### Assignment
Please copy every line from the records below that contains the string "changes".
Content starts
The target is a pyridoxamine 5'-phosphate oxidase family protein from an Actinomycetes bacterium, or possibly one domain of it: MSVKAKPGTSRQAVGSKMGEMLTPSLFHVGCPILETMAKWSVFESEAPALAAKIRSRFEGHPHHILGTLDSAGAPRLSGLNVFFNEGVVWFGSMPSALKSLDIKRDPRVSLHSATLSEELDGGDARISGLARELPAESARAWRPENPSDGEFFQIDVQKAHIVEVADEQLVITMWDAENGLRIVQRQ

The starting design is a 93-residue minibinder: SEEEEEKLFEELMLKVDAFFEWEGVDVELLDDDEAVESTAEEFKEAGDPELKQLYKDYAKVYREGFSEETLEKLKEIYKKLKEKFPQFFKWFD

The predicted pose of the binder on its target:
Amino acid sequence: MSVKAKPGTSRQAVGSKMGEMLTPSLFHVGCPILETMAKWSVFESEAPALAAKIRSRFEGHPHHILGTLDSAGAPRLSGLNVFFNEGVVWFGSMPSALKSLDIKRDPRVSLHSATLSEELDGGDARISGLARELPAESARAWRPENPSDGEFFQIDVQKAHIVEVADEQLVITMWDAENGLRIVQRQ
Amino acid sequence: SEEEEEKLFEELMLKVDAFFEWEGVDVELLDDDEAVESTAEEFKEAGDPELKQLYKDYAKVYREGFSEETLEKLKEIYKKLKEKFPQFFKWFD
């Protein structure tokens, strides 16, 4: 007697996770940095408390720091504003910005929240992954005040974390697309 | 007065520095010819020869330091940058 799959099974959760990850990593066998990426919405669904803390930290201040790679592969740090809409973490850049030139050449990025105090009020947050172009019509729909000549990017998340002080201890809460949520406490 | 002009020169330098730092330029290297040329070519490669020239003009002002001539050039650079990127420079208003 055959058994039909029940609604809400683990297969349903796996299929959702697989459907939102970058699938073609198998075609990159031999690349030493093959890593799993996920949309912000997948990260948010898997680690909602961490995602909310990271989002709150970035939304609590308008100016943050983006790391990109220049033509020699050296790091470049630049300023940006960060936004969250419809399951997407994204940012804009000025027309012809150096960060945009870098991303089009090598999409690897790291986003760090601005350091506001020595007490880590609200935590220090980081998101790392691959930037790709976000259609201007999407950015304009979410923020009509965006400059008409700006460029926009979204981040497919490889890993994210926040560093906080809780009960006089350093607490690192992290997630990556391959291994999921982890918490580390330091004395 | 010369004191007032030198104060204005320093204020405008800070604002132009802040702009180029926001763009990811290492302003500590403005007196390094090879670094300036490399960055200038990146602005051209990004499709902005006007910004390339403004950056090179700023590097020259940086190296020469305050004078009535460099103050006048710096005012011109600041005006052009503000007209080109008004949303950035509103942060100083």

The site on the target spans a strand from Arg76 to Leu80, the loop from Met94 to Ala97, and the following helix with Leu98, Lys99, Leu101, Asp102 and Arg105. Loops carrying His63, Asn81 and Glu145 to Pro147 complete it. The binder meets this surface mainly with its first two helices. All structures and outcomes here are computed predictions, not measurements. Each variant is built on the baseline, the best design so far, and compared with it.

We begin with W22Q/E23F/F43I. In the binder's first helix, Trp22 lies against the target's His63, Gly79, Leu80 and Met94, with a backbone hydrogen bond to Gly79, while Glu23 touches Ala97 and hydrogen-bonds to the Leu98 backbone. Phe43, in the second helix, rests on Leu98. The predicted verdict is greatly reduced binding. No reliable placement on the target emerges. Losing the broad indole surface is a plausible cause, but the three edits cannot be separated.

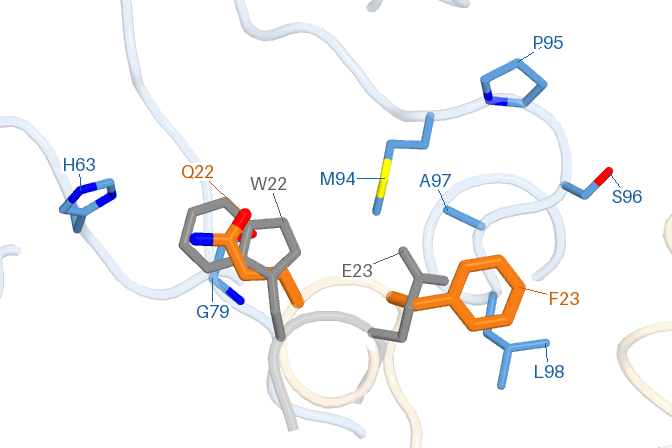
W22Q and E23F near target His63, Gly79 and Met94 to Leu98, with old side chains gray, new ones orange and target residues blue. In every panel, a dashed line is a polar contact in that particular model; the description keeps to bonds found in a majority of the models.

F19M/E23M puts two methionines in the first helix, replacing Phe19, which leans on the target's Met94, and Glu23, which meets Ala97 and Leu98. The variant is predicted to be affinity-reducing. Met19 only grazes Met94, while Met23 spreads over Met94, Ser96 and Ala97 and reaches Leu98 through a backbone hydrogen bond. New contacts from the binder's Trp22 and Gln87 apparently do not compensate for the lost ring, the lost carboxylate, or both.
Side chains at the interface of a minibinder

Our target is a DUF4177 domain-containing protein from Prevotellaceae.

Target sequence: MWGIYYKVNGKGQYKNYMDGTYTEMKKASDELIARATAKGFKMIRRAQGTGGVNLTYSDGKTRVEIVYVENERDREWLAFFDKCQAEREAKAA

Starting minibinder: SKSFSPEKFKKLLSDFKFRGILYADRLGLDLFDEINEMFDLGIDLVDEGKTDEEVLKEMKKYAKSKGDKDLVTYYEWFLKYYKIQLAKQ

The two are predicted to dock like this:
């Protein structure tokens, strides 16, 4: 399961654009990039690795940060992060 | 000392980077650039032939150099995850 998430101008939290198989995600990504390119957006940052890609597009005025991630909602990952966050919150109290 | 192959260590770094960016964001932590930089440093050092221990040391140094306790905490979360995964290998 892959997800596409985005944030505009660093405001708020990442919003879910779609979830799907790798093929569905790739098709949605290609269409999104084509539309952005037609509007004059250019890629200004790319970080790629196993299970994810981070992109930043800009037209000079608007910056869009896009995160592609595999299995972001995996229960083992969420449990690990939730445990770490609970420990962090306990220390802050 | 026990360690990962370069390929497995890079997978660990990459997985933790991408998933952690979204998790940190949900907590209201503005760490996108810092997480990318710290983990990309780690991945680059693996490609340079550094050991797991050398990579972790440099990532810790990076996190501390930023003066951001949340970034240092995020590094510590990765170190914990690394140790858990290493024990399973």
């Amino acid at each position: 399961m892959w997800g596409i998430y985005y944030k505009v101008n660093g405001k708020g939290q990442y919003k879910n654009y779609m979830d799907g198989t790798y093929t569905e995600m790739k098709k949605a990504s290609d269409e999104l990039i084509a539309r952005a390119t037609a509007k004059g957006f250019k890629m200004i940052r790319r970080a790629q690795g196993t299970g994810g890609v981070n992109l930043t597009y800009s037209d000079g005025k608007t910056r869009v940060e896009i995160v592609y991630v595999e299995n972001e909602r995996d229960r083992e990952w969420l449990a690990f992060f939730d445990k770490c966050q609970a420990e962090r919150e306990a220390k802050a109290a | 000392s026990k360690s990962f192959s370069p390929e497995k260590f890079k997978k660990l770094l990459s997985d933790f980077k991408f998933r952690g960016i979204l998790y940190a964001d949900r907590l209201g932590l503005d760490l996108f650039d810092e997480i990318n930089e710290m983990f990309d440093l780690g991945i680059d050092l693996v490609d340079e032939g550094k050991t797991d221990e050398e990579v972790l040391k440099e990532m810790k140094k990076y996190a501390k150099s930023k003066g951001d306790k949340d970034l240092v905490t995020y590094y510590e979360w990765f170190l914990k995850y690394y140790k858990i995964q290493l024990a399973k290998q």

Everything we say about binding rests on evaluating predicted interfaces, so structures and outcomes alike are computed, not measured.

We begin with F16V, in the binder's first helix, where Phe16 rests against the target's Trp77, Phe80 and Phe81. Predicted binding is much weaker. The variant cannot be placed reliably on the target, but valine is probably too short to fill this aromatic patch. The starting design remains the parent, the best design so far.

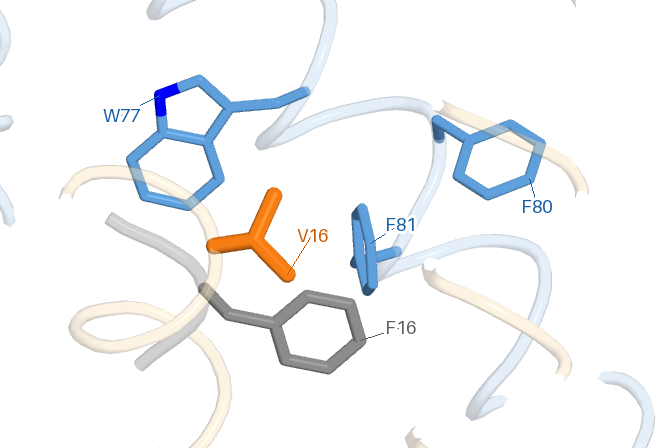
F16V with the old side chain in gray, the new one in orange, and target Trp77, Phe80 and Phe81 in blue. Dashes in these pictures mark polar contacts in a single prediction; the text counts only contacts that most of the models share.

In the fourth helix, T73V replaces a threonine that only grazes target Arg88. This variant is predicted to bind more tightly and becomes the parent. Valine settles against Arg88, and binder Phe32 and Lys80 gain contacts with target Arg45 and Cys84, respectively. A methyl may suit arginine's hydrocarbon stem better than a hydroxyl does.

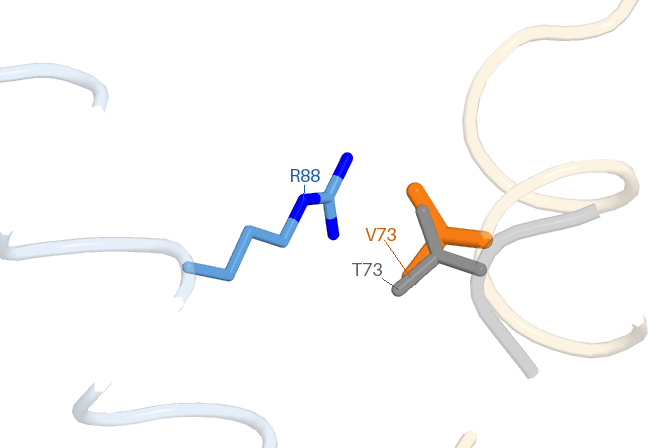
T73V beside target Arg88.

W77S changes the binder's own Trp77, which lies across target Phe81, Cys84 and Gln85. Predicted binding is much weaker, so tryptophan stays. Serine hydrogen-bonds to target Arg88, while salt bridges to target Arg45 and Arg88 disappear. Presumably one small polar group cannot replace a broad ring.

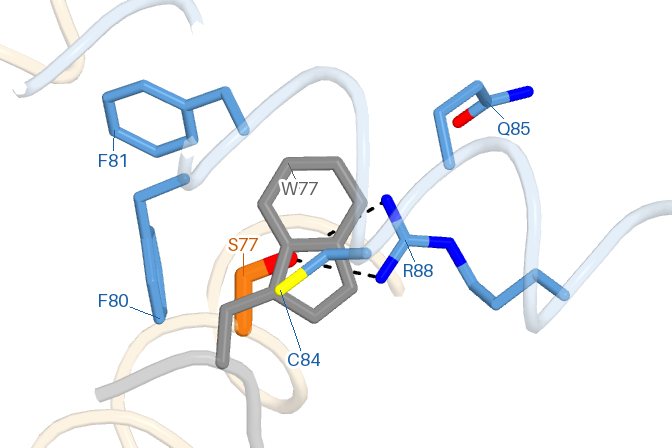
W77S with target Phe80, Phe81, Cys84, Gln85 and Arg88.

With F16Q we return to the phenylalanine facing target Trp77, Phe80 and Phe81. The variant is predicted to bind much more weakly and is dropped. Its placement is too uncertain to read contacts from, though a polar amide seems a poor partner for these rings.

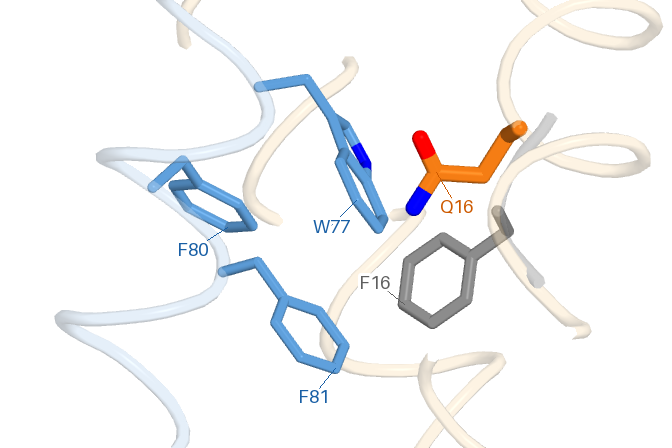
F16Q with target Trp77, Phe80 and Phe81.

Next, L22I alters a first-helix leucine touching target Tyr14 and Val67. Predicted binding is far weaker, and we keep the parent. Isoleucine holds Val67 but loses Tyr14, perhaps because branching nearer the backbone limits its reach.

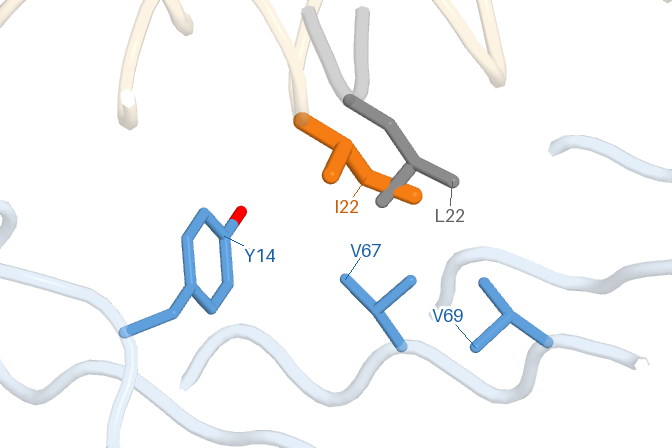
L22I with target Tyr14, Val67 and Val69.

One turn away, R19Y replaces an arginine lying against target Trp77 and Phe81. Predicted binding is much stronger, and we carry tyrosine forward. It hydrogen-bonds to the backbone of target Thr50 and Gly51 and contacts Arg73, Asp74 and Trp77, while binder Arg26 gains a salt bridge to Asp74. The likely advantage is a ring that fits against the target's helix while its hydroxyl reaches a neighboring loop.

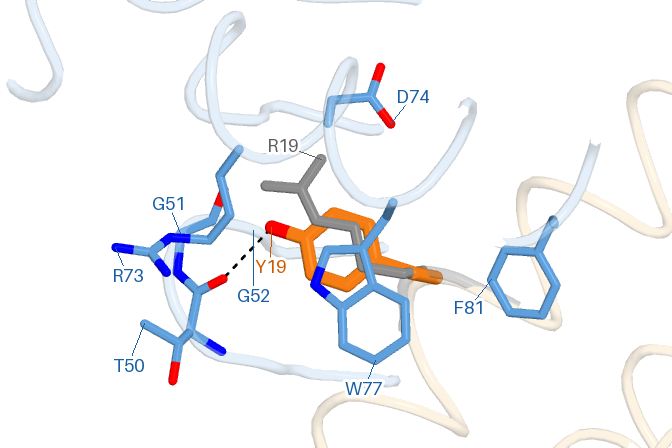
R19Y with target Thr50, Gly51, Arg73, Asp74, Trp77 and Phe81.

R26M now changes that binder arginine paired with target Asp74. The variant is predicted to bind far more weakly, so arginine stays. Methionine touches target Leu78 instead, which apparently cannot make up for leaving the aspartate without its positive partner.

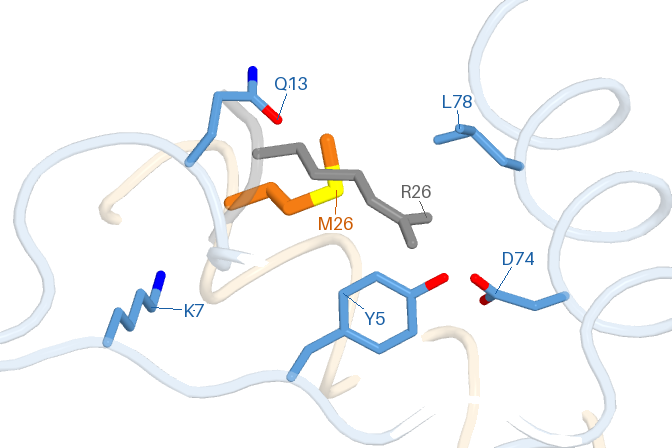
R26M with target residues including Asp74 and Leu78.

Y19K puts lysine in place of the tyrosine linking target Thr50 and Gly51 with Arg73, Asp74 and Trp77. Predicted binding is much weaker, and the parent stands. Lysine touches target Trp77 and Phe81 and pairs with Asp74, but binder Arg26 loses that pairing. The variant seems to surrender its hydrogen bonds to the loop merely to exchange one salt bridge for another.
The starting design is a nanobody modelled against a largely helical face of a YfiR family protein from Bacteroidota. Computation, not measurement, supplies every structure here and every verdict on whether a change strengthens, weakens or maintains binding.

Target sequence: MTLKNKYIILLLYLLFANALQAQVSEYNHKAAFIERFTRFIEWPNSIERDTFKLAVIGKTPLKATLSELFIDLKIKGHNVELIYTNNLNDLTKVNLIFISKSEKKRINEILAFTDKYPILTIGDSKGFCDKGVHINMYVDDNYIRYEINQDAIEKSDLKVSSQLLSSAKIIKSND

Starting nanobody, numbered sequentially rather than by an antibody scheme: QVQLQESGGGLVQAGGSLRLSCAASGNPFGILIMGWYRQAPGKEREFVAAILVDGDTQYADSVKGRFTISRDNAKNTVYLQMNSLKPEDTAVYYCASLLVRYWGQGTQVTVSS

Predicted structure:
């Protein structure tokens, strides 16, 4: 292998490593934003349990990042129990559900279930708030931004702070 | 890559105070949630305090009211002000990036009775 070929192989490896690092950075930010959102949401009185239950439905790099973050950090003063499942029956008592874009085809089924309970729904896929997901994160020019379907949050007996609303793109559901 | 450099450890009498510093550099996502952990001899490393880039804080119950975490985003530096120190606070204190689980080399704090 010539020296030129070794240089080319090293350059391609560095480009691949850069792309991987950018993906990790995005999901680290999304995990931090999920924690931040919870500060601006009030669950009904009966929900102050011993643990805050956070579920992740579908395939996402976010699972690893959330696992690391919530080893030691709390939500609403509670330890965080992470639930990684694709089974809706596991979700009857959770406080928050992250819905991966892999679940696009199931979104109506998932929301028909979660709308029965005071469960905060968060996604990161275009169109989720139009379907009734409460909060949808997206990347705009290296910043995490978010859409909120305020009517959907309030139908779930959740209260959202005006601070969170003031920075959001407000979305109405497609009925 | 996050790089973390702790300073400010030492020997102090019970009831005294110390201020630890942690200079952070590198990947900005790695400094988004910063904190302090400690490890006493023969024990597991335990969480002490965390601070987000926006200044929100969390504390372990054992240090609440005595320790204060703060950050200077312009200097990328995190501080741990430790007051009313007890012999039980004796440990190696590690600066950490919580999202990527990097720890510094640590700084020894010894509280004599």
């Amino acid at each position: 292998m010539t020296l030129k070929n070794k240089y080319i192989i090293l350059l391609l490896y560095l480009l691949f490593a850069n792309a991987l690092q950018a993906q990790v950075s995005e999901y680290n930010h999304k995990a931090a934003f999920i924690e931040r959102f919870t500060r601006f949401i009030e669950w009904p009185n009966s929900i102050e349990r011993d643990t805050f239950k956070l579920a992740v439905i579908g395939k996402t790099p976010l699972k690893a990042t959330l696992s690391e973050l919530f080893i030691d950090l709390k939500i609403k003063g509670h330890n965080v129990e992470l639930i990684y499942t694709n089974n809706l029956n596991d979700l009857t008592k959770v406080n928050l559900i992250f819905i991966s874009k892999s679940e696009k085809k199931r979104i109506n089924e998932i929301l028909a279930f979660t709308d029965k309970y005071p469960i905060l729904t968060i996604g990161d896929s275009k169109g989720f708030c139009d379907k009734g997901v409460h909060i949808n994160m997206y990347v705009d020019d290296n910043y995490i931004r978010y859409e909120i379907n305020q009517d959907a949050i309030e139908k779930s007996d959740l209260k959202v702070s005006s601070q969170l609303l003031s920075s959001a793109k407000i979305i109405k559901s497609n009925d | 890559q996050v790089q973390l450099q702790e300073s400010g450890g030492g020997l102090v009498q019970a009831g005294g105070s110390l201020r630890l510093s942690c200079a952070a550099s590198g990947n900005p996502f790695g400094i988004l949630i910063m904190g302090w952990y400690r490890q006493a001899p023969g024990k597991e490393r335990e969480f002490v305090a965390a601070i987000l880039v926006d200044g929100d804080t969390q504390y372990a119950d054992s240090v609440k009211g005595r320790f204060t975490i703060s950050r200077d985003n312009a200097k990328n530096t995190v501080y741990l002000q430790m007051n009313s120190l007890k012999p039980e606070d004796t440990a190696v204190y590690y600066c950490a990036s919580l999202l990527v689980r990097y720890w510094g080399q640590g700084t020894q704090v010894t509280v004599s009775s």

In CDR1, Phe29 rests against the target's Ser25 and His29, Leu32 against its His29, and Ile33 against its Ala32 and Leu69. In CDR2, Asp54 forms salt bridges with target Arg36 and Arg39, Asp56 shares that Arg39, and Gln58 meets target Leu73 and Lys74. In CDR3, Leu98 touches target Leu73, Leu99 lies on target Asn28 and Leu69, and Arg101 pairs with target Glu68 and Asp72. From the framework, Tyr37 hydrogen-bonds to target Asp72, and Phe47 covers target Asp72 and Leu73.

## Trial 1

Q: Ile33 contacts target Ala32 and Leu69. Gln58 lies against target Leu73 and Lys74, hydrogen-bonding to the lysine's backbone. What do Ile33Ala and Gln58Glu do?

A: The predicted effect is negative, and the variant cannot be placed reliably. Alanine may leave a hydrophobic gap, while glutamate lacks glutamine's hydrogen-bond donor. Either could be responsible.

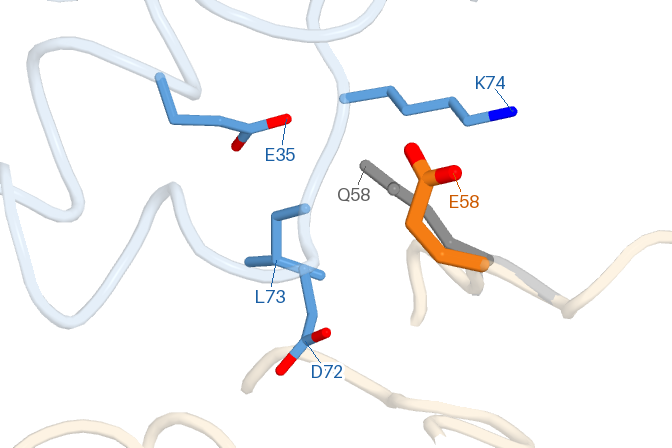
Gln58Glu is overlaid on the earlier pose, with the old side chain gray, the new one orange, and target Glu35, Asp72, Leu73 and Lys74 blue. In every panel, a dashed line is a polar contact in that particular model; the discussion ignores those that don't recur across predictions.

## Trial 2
Content ends
### Output
W77S changes the binder's own Trp77, which lies across target Phe81, Cys84 and Gln85. Predicted binding is much weaker, so tryptophan stays. Serine hydrogen-bonds to target Arg88, while salt bridges to target Arg45 and Arg88 disappear. Presumably one small polar group cannot replace a broad ring.
R26M now changes that binder arginine paired with target Asp74. The variant is predicted to bind far more weakly, so arginine stays. Methionine touches target Leu78 instead, which apparently cannot make up for leaving the aspartate without its positive partner.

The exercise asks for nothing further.